- Problem -
Your job with the data below is to output exactly the lines from the one holding "Student: A phenylalanine" down to the one holding "16, 4: 079935920097691969913030937040029939994004", both included, and no others.

Excerpts from a dataset

************

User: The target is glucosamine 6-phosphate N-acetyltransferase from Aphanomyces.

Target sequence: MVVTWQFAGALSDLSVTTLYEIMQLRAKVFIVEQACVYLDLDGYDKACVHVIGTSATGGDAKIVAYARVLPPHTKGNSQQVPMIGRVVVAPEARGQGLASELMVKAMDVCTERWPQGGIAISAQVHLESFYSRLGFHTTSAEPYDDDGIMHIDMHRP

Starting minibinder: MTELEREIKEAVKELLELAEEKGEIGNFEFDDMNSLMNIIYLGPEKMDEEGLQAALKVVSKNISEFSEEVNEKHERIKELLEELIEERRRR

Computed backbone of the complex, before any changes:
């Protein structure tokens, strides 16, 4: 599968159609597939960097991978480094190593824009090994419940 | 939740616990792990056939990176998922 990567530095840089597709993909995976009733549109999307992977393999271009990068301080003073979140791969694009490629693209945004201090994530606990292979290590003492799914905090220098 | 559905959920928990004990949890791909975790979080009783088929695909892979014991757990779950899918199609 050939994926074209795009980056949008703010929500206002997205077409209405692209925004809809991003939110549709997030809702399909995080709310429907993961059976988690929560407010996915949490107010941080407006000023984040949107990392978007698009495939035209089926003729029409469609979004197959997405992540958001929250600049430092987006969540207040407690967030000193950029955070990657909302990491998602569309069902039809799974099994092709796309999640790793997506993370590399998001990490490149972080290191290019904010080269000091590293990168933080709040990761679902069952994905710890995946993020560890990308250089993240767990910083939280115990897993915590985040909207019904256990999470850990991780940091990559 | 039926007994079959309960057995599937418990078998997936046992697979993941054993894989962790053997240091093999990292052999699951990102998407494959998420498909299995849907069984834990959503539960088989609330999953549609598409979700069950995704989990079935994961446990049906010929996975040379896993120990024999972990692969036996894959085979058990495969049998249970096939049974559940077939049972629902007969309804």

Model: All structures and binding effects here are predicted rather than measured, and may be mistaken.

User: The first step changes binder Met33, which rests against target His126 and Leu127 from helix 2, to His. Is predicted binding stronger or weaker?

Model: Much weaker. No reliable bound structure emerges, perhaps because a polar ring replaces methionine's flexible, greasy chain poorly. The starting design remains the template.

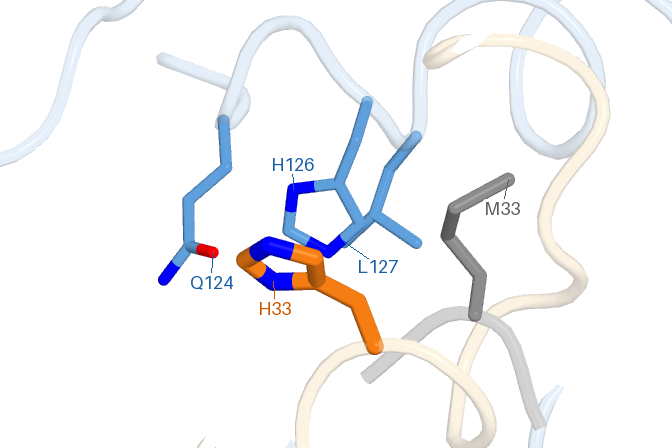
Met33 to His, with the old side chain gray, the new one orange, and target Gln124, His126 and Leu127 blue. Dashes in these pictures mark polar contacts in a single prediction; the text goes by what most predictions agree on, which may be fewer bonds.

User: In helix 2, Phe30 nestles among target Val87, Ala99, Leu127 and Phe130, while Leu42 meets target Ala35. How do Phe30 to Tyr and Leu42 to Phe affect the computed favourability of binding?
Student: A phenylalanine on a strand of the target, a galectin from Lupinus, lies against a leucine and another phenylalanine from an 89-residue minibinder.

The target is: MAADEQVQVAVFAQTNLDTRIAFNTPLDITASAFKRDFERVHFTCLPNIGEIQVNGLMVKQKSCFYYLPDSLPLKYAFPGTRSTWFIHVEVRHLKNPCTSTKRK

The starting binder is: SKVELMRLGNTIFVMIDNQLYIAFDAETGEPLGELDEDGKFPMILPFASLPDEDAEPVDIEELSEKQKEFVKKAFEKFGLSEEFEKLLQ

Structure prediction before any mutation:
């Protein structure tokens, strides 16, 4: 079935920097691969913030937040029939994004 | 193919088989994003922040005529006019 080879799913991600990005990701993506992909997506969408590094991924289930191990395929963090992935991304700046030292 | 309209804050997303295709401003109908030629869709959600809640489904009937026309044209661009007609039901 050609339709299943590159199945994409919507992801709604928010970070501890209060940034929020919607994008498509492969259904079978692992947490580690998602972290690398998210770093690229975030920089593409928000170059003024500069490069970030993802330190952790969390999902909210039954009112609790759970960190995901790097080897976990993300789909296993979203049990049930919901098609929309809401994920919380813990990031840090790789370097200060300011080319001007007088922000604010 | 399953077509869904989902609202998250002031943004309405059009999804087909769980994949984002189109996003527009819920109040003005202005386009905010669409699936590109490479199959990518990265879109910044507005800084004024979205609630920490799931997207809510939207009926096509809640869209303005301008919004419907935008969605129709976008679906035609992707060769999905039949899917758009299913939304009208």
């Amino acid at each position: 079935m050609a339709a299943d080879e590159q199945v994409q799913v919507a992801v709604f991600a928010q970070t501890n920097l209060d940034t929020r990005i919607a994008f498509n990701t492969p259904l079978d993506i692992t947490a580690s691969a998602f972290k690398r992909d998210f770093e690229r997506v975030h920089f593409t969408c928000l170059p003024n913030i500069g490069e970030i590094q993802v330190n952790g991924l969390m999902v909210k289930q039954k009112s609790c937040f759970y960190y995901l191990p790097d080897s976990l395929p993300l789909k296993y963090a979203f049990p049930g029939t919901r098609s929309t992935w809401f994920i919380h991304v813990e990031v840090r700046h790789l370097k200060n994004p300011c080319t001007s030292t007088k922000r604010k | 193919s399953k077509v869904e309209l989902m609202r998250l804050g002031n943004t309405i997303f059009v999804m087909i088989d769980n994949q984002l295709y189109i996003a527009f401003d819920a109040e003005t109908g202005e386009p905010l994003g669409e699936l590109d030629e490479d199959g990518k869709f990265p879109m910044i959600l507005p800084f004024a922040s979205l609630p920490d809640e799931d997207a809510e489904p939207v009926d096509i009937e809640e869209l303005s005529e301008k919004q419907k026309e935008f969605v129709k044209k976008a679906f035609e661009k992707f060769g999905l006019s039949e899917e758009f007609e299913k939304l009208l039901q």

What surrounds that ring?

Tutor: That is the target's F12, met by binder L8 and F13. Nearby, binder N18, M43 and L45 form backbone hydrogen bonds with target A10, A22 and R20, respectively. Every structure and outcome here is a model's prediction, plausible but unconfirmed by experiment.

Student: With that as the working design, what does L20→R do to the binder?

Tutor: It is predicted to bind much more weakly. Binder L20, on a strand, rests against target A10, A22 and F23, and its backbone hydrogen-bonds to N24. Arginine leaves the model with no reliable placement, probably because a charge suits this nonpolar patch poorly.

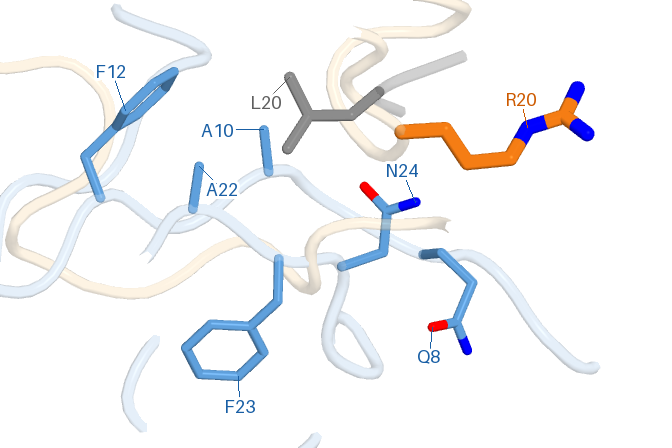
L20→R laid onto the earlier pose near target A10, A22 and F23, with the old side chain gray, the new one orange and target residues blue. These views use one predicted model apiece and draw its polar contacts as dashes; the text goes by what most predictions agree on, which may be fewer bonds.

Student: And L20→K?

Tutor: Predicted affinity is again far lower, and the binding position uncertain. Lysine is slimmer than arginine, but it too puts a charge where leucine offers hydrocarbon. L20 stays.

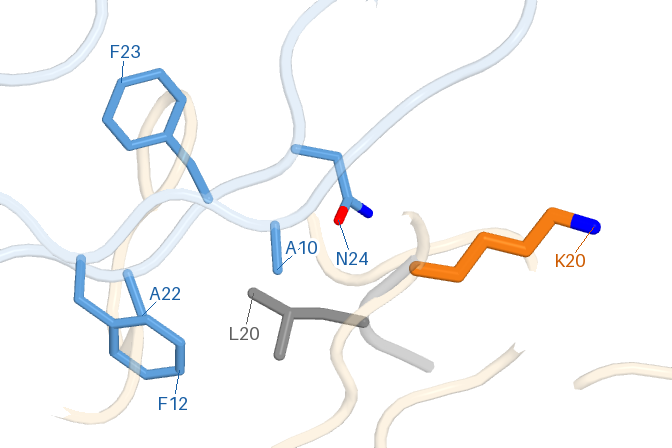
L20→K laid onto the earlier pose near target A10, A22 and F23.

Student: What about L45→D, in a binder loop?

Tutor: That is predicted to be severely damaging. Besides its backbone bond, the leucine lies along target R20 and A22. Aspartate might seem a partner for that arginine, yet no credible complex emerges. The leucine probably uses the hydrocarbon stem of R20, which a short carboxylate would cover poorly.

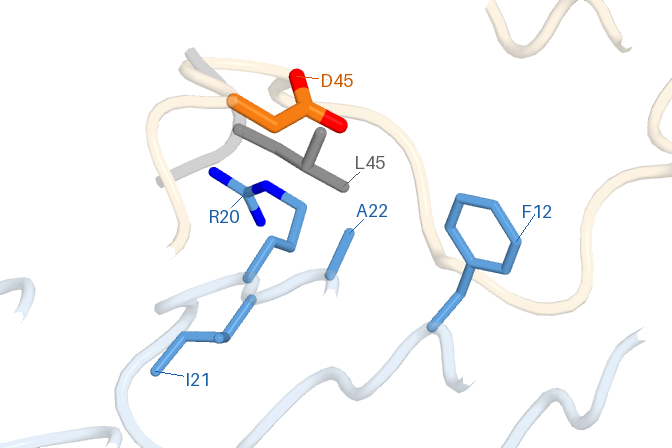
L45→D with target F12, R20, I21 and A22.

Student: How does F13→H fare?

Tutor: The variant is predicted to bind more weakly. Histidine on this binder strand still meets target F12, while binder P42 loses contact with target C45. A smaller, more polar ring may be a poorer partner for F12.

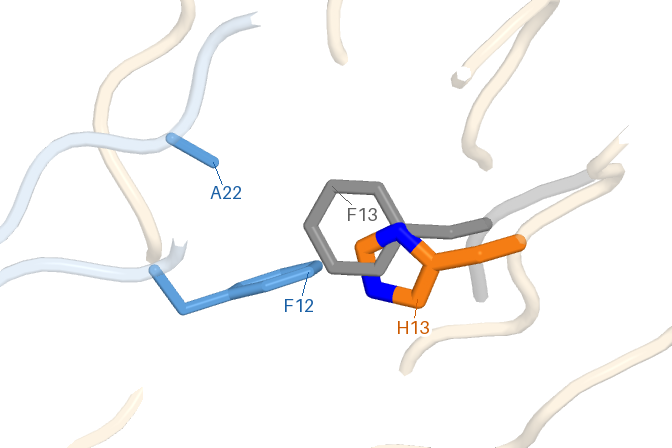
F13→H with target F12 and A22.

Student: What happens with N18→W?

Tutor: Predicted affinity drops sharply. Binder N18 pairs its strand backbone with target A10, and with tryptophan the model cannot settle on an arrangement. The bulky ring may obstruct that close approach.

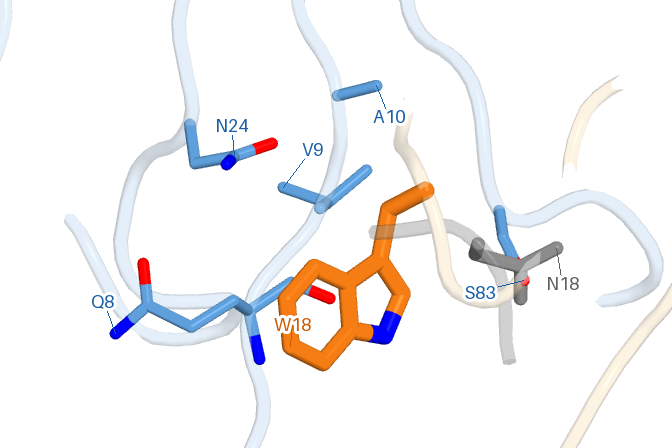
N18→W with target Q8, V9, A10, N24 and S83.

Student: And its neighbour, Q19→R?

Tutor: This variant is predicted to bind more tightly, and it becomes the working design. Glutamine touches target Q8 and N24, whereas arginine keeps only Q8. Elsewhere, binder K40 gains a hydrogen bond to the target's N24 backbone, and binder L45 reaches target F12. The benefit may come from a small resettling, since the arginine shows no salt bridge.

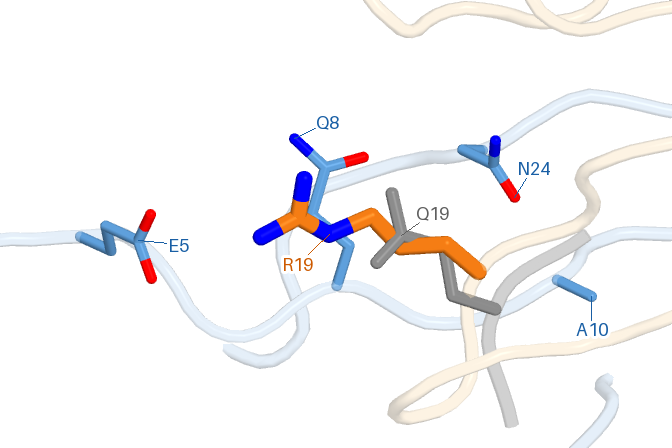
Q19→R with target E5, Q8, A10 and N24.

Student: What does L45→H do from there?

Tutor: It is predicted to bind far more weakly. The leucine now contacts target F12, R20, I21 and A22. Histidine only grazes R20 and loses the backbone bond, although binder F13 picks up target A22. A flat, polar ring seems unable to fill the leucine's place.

************

- Finished task -
Student: A phenylalanine on a strand of the target, a galectin from Lupinus, lies against a leucine and another phenylalanine from an 89-residue minibinder.

The target is: MAADEQVQVAVFAQTNLDTRIAFNTPLDITASAFKRDFERVHFTCLPNIGEIQVNGLMVKQKSCFYYLPDSLPLKYAFPGTRSTWFIHVEVRHLKNPCTSTKRK

The starting binder is: SKVELMRLGNTIFVMIDNQLYIAFDAETGEPLGELDEDGKFPMILPFASLPDEDAEPVDIEELSEKQKEFVKKAFEKFGLSEEFEKLLQ

Structure prediction before any mutation:
């Protein structure tokens, strides 16, 4: 079935920097691969913030937040029939994004 | 193919088989994003922040005529006019 080879799913991600990005990701993506992909997506969408590094991924289930191990395929963090992935991304700046030292 | 309209804050997303295709401003109908030629869709959600809640489904009937026309044209661009007609039901 050609339709299943590159199945994409919507992801709604928010970070501890209060940034929020919607994008498509492969259904079978692992947490580690998602972290690398998210770093690229975030920089593409928000170059003024500069490069970030993802330190952790969390999902909210039954009112609790759970960190995901790097080897976990993300789909296993979203049990049930919901098609929309809401994920919380813990990031840090790789370097200060300011080319001007007088922000604010 | 399953077509869904989902609202998250002031943004309405059009999804087909769980994949984002189109996003527009819920109040003005202005386009905010669409699936590109490479199959990518990265879109910044507005800084004024979205609630920490799931997207809510939207009926096509809640869209303005301008919004419907935008969605129709976008679906035609992707060769999905039949899917758009299913939304009208």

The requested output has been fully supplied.